The other source of abstract depictions of the Prophet is the notion of the “Light of Muhammad (nur Muhammad).” The Qur’an defines Muhammad as a “luminous lamp” (sirajun munir) that can lead people out of darkness (Qur’an 33:46). There are also many hadiths saying Muhammad’s face shines like a full moon.17 Paintings produced after the 16th century frequently portrayed the Prophet’s face covered by a gold or white veil and flaming halo around his head.18 From this point on, we find that “linked to the growth of mysticism and sectarianism, these prophetic light metaphors in the painterly arts no doubt reflected - and further enhanced - Sufi and Shi’i modes for expression in Persianate lands.”” Prior to that time, there were not significant differences regarding prophetic portraiture across Turkic, Arabic, or Persian manuscript traditions. For example, al-Darir’s book Sirat al-Nabi (Biography of the Prophet), illustrated in 1596 by the order of the Ottoman Sultan Murad III (1546-95), portrayed Muhammad with his veiled face and flaming halo around him.20

However, by the 17th century, artistic conventions and norms took shape along sectarian lines that were situated in Ottoman and Safavid political domains. In Sunni communities of West Asia textual icons (hilye) became the predominant form of prophetic representation while Shi’a artists in Persianate lands focused on visual depictions of Muhammad that were composed of veiled and luminous motifs for his visage. Ottoman calligraphers inscribed the Prophet’s physical beauty in textual forms and the hilye (ornament) tradition was born. The text of hilye is a verbal image of Muhammad describing both his personality and appearance. Calligraphers transformed the text into an ornamented calligraphic image eventually perfected by Hafiz Osman (1642-1698) in the late 17th century.21 It is still common in modern Turkey and can be found easily on calendars, postcards, or walls at homes and small mosques.

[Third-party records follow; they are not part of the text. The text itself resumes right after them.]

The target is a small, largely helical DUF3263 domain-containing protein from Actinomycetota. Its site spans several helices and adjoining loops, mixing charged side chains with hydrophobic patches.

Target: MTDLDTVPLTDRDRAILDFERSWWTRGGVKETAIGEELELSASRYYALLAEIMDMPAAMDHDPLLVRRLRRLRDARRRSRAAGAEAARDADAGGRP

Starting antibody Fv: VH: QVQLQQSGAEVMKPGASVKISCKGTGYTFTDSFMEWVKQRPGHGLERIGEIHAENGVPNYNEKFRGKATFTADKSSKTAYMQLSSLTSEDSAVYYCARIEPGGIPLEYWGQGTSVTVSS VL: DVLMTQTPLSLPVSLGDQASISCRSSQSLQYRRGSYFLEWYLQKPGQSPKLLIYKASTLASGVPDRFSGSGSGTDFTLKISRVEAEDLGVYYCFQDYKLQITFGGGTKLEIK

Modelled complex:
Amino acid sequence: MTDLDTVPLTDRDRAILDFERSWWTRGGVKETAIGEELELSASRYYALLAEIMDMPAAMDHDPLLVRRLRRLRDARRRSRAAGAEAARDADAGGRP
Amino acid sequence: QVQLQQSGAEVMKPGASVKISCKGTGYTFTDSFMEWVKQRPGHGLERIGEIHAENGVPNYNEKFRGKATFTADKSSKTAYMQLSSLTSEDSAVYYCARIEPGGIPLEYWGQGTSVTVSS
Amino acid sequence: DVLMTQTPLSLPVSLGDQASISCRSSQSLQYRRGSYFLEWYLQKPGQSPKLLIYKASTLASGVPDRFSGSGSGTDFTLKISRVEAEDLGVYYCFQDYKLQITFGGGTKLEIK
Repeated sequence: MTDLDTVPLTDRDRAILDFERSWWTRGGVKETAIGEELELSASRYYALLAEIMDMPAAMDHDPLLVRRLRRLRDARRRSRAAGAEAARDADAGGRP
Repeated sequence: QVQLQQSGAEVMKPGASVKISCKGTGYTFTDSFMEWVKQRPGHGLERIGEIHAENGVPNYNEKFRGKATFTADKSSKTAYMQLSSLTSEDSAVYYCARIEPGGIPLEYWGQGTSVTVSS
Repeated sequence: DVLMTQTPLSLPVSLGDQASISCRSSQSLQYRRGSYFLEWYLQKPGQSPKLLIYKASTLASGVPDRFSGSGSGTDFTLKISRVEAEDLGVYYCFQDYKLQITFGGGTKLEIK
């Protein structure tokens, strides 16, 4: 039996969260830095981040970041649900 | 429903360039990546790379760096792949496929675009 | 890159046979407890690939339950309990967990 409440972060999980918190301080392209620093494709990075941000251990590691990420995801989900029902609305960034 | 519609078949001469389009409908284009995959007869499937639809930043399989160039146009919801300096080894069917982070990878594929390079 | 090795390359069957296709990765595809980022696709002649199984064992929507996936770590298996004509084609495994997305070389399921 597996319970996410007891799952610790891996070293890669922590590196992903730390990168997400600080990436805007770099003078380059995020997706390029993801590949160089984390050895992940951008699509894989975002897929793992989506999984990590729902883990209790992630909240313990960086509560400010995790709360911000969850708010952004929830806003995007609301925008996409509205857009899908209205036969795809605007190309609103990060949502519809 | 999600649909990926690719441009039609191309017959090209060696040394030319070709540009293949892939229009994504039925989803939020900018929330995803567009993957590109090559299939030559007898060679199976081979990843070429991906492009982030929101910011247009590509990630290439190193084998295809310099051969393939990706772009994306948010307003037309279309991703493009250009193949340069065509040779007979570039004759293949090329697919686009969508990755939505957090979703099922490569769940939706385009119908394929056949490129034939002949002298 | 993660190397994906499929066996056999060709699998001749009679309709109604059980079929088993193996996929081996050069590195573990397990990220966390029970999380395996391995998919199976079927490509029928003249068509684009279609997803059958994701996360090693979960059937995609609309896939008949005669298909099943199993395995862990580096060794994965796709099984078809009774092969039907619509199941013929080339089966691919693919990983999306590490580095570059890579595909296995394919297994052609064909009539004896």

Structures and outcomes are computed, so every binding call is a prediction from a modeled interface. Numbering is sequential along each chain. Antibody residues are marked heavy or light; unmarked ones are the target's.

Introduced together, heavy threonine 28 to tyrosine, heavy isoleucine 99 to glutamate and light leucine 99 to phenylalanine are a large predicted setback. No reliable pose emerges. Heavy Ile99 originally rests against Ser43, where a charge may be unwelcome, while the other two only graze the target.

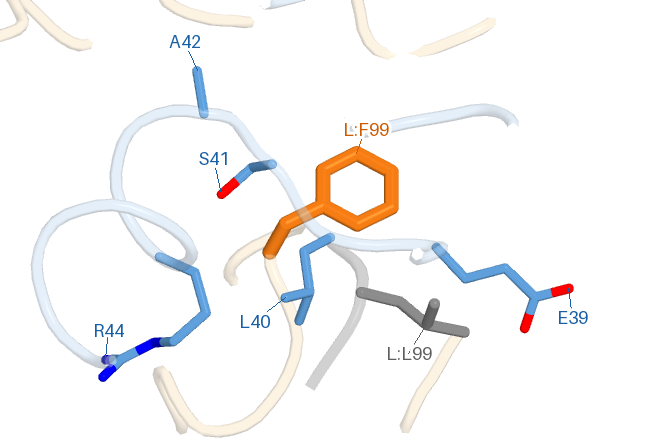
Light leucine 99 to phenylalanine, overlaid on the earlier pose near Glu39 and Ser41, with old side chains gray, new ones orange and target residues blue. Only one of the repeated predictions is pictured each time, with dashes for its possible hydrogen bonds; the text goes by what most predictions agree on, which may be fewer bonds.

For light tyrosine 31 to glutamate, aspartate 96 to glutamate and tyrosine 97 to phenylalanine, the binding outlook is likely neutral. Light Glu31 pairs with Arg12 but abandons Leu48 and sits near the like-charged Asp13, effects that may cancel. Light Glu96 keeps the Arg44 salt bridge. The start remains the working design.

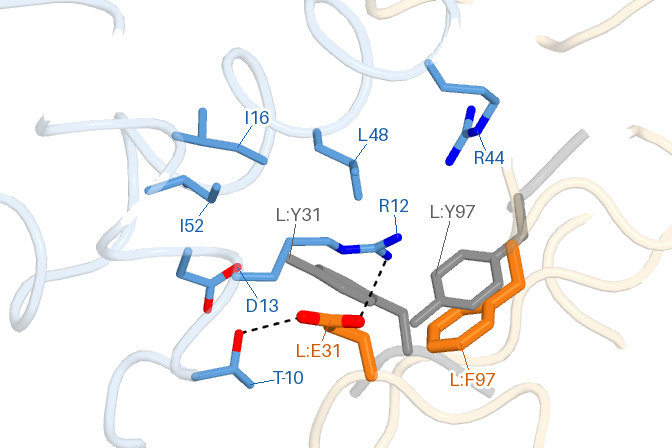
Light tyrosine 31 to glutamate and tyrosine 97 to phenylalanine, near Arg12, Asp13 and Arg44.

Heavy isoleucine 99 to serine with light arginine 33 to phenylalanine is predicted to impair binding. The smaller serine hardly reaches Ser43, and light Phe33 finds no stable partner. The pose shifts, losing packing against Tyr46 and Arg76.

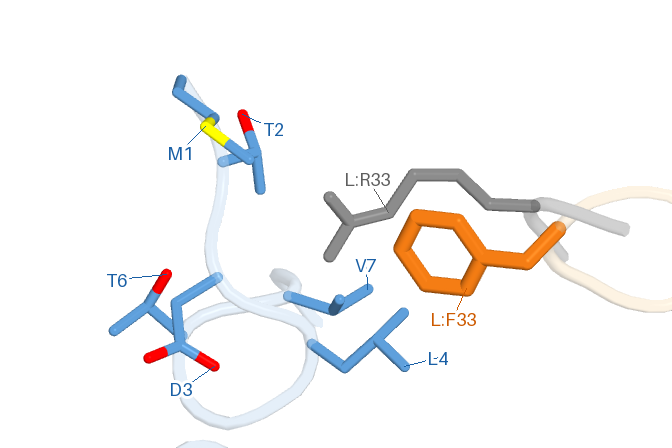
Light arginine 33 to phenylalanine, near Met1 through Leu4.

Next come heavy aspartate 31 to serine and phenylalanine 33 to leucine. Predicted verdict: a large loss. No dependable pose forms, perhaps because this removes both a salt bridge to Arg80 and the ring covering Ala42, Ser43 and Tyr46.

On the other hand, portraying the Prophet is complex in the Shi’a world. From the 16th century until the last quarter of the 20th century, Persian artists both show the Prophet with his facial features exposed or provided with a veil. Figural imagery of Muhammad increased after the 1979 Iranian Revolution. From the revolution until the Danish cartoon controversy of 2005-2006, a variety of posters, postcards, stickers, and carpets depicting Muhammad could be purchased in stores and are found in private homes, shrines, and cemeteries.22

One widely circulated image in Iran between the 1990’s and the 2006 cartoon controversy was that of Muhammad as a young boy. It is a modern print of an adolescent male in a sensual pose, his head bent down toward his shoulder, his lips are parted in a smile.2’’ However, this image was based on a photograph titled “Young Arab Boy” or “Muhammad” taken by two Orientalists in North Africa around 1905-1906 showing a young Arab boy named Muhammad.24

After the Danish cartoon controversy, Iranian officials wanted to control figural representations of the Prophet. Muhammad was portrayed in children books with a veiled face and solar halo. The Ministry of Endowments and Charitable Works had issued an internal memo requiring that all shrines remove their pictorial icons in 2008. Despite increasing official restrictions, pictorial representations such as postcards representing the Prophet can be sold in supermarkets, placed on walls in private homes, and appear as framed icons in shrines. In fact, the famous “young Muhammad” image can be found side by side with Ayatollah Khomeini’s photo on martyr’s tombstones.25

The history of these prophetic images developing over time and space shape the visual landscape in which our directors, Moustapha Akkad and Majid Majidi, were socialized. In what follows, I show that the dominant practices governing artistic norms in Sunni and Shi’a communities are reflected in the ways each director depicted Muhammad. Akkad’s The Message employs strategies similar to those developed in Ottoman visual icons, while Majidi’s Muhammad: The Messenger of God mirrors visual practices of illumination and abstraction derived from miniature portraiture. These vernacular cultural conventions are certainly just one of many artistic stimuli, but they should be recognized as a powerful structure shaping the cinematic aesthetics in each film.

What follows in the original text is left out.